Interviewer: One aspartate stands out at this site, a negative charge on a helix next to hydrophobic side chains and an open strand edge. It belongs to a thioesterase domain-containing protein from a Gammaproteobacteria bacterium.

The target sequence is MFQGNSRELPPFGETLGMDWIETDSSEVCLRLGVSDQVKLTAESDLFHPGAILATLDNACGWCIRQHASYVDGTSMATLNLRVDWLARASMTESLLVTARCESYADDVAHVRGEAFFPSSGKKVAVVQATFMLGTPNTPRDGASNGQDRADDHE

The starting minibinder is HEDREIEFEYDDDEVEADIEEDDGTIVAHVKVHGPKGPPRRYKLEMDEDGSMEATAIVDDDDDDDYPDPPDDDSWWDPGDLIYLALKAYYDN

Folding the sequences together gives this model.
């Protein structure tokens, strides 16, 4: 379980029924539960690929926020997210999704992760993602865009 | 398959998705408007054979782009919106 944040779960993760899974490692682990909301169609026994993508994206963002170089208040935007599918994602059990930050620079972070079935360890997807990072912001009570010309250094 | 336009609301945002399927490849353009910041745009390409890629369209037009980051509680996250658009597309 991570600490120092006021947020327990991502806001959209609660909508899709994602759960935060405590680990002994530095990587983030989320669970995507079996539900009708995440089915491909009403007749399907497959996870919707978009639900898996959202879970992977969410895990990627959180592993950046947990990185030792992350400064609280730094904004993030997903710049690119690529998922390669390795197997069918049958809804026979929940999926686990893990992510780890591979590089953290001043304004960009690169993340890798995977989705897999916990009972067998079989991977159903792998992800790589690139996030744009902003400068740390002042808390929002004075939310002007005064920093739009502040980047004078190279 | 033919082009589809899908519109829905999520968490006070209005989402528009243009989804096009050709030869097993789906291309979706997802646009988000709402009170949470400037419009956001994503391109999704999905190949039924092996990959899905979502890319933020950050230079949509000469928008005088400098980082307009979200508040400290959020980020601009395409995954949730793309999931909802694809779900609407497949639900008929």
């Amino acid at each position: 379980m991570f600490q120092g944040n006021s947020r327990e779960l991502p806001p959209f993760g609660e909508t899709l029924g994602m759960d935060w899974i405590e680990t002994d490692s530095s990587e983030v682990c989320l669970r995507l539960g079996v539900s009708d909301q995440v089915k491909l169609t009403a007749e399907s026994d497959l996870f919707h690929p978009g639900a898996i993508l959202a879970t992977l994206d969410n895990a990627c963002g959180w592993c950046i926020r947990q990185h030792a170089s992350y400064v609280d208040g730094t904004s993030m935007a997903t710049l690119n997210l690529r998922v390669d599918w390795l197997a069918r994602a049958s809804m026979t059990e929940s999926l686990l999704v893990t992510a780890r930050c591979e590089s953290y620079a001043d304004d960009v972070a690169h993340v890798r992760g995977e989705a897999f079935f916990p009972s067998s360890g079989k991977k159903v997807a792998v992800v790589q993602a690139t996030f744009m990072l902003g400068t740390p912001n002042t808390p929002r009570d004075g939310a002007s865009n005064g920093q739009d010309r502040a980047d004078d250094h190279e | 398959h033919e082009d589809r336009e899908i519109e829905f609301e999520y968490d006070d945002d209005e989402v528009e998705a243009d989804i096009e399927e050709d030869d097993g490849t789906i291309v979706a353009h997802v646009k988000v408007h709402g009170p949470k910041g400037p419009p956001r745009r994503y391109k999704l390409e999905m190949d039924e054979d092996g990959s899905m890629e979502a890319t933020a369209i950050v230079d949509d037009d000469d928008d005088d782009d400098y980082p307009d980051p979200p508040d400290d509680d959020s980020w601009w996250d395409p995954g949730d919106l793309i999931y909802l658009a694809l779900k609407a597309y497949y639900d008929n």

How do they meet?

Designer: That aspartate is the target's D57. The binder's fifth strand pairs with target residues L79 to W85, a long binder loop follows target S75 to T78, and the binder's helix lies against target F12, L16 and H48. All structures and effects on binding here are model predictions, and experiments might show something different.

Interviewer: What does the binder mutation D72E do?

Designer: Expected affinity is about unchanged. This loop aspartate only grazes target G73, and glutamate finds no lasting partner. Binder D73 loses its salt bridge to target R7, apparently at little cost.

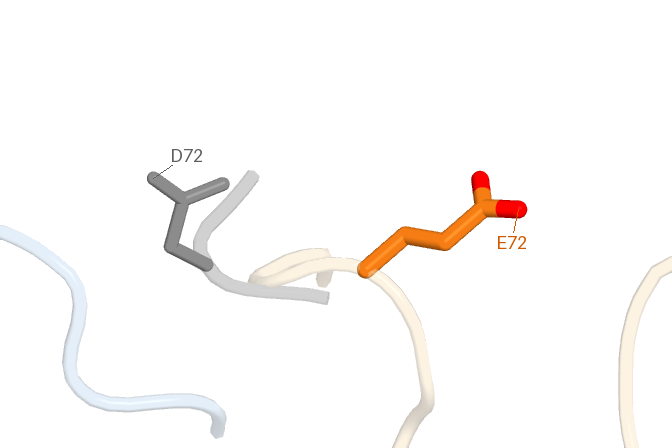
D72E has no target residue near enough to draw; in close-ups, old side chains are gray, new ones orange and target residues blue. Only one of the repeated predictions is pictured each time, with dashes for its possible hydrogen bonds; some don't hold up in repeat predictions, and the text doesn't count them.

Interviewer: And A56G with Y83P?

- What is being asked: Every entry in the listing is to be duplicated precisely, except for its pictures.

- Output below:
Interviewer: One aspartate stands out at this site, a negative charge on a helix next to hydrophobic side chains and an open strand edge. It belongs to a thioesterase domain-containing protein from a Gammaproteobacteria bacterium.

The target sequence is MFQGNSRELPPFGETLGMDWIETDSSEVCLRLGVSDQVKLTAESDLFHPGAILATLDNACGWCIRQHASYVDGTSMATLNLRVDWLARASMTESLLVTARCESYADDVAHVRGEAFFPSSGKKVAVVQATFMLGTPNTPRDGASNGQDRADDHE

The starting minibinder is HEDREIEFEYDDDEVEADIEEDDGTIVAHVKVHGPKGPPRRYKLEMDEDGSMEATAIVDDDDDDDYPDPPDDDSWWDPGDLIYLALKAYYDN

Folding the sequences together gives this model.
């Protein structure tokens, strides 16, 4: 379980029924539960690929926020997210999704992760993602865009 | 398959998705408007054979782009919106 944040779960993760899974490692682990909301169609026994993508994206963002170089208040935007599918994602059990930050620079972070079935360890997807990072912001009570010309250094 | 336009609301945002399927490849353009910041745009390409890629369209037009980051509680996250658009597309 991570600490120092006021947020327990991502806001959209609660909508899709994602759960935060405590680990002994530095990587983030989320669970995507079996539900009708995440089915491909009403007749399907497959996870919707978009639900898996959202879970992977969410895990990627959180592993950046947990990185030792992350400064609280730094904004993030997903710049690119690529998922390669390795197997069918049958809804026979929940999926686990893990992510780890591979590089953290001043304004960009690169993340890798995977989705897999916990009972067998079989991977159903792998992800790589690139996030744009902003400068740390002042808390929002004075939310002007005064920093739009502040980047004078190279 | 033919082009589809899908519109829905999520968490006070209005989402528009243009989804096009050709030869097993789906291309979706997802646009988000709402009170949470400037419009956001994503391109999704999905190949039924092996990959899905979502890319933020950050230079949509000469928008005088400098980082307009979200508040400290959020980020601009395409995954949730793309999931909802694809779900609407497949639900008929």
């Amino acid at each position: 379980m991570f600490q120092g944040n006021s947020r327990e779960l991502p806001p959209f993760g609660e909508t899709l029924g994602m759960d935060w899974i405590e680990t002994d490692s530095s990587e983030v682990c989320l669970r995507l539960g079996v539900s009708d909301q995440v089915k491909l169609t009403a007749e399907s026994d497959l996870f919707h690929p978009g639900a898996i993508l959202a879970t992977l994206d969410n895990a990627c963002g959180w592993c950046i926020r947990q990185h030792a170089s992350y400064v609280d208040g730094t904004s993030m935007a997903t710049l690119n997210l690529r998922v390669d599918w390795l197997a069918r994602a049958s809804m026979t059990e929940s999926l686990l999704v893990t992510a780890r930050c591979e590089s953290y620079a001043d304004d960009v972070a690169h993340v890798r992760g995977e989705a897999f079935f916990p009972s067998s360890g079989k991977k159903v997807a792998v992800v790589q993602a690139t996030f744009m990072l902003g400068t740390p912001n002042t808390p929002r009570d004075g939310a002007s865009n005064g920093q739009d010309r502040a980047d004078d250094h190279e | 398959h033919e082009d589809r336009e899908i519109e829905f609301e999520y968490d006070d945002d209005e989402v528009e998705a243009d989804i096009e399927e050709d030869d097993g490849t789906i291309v979706a353009h997802v646009k988000v408007h709402g009170p949470k910041g400037p419009p956001r745009r994503y391109k999704l390409e999905m190949d039924e054979d092996g990959s899905m890629e979502a890319t933020a369209i950050v230079d949509d037009d000469d928008d005088d782009d400098y980082p307009d980051p979200p508040d400290d509680d959020s980020w601009w996250d395409p995954g949730d919106l793309i999931y909802l658009a694809l779900k609407a597309y497949y639900d008929n």

How do they meet?

Designer: That aspartate is the target's D57. The binder's fifth strand pairs with target residues L79 to W85, a long binder loop follows target S75 to T78, and the binder's helix lies against target F12, L16 and H48. All structures and effects on binding here are model predictions, and experiments might show something different.

Interviewer: What does the binder mutation D72E do?

Designer: Expected affinity is about unchanged. This loop aspartate only grazes target G73, and glutamate finds no lasting partner. Binder D73 loses its salt bridge to target R7, apparently at little cost.

D72E has no target residue near enough to draw; in close-ups, old side chains are gray, new ones orange and target residues blue. Only one of the repeated predictions is pictured each time, with dashes for its possible hydrogen bonds; some don't hold up in repeat predictions, and the text doesn't count them.

Interviewer: And A56G with Y83P?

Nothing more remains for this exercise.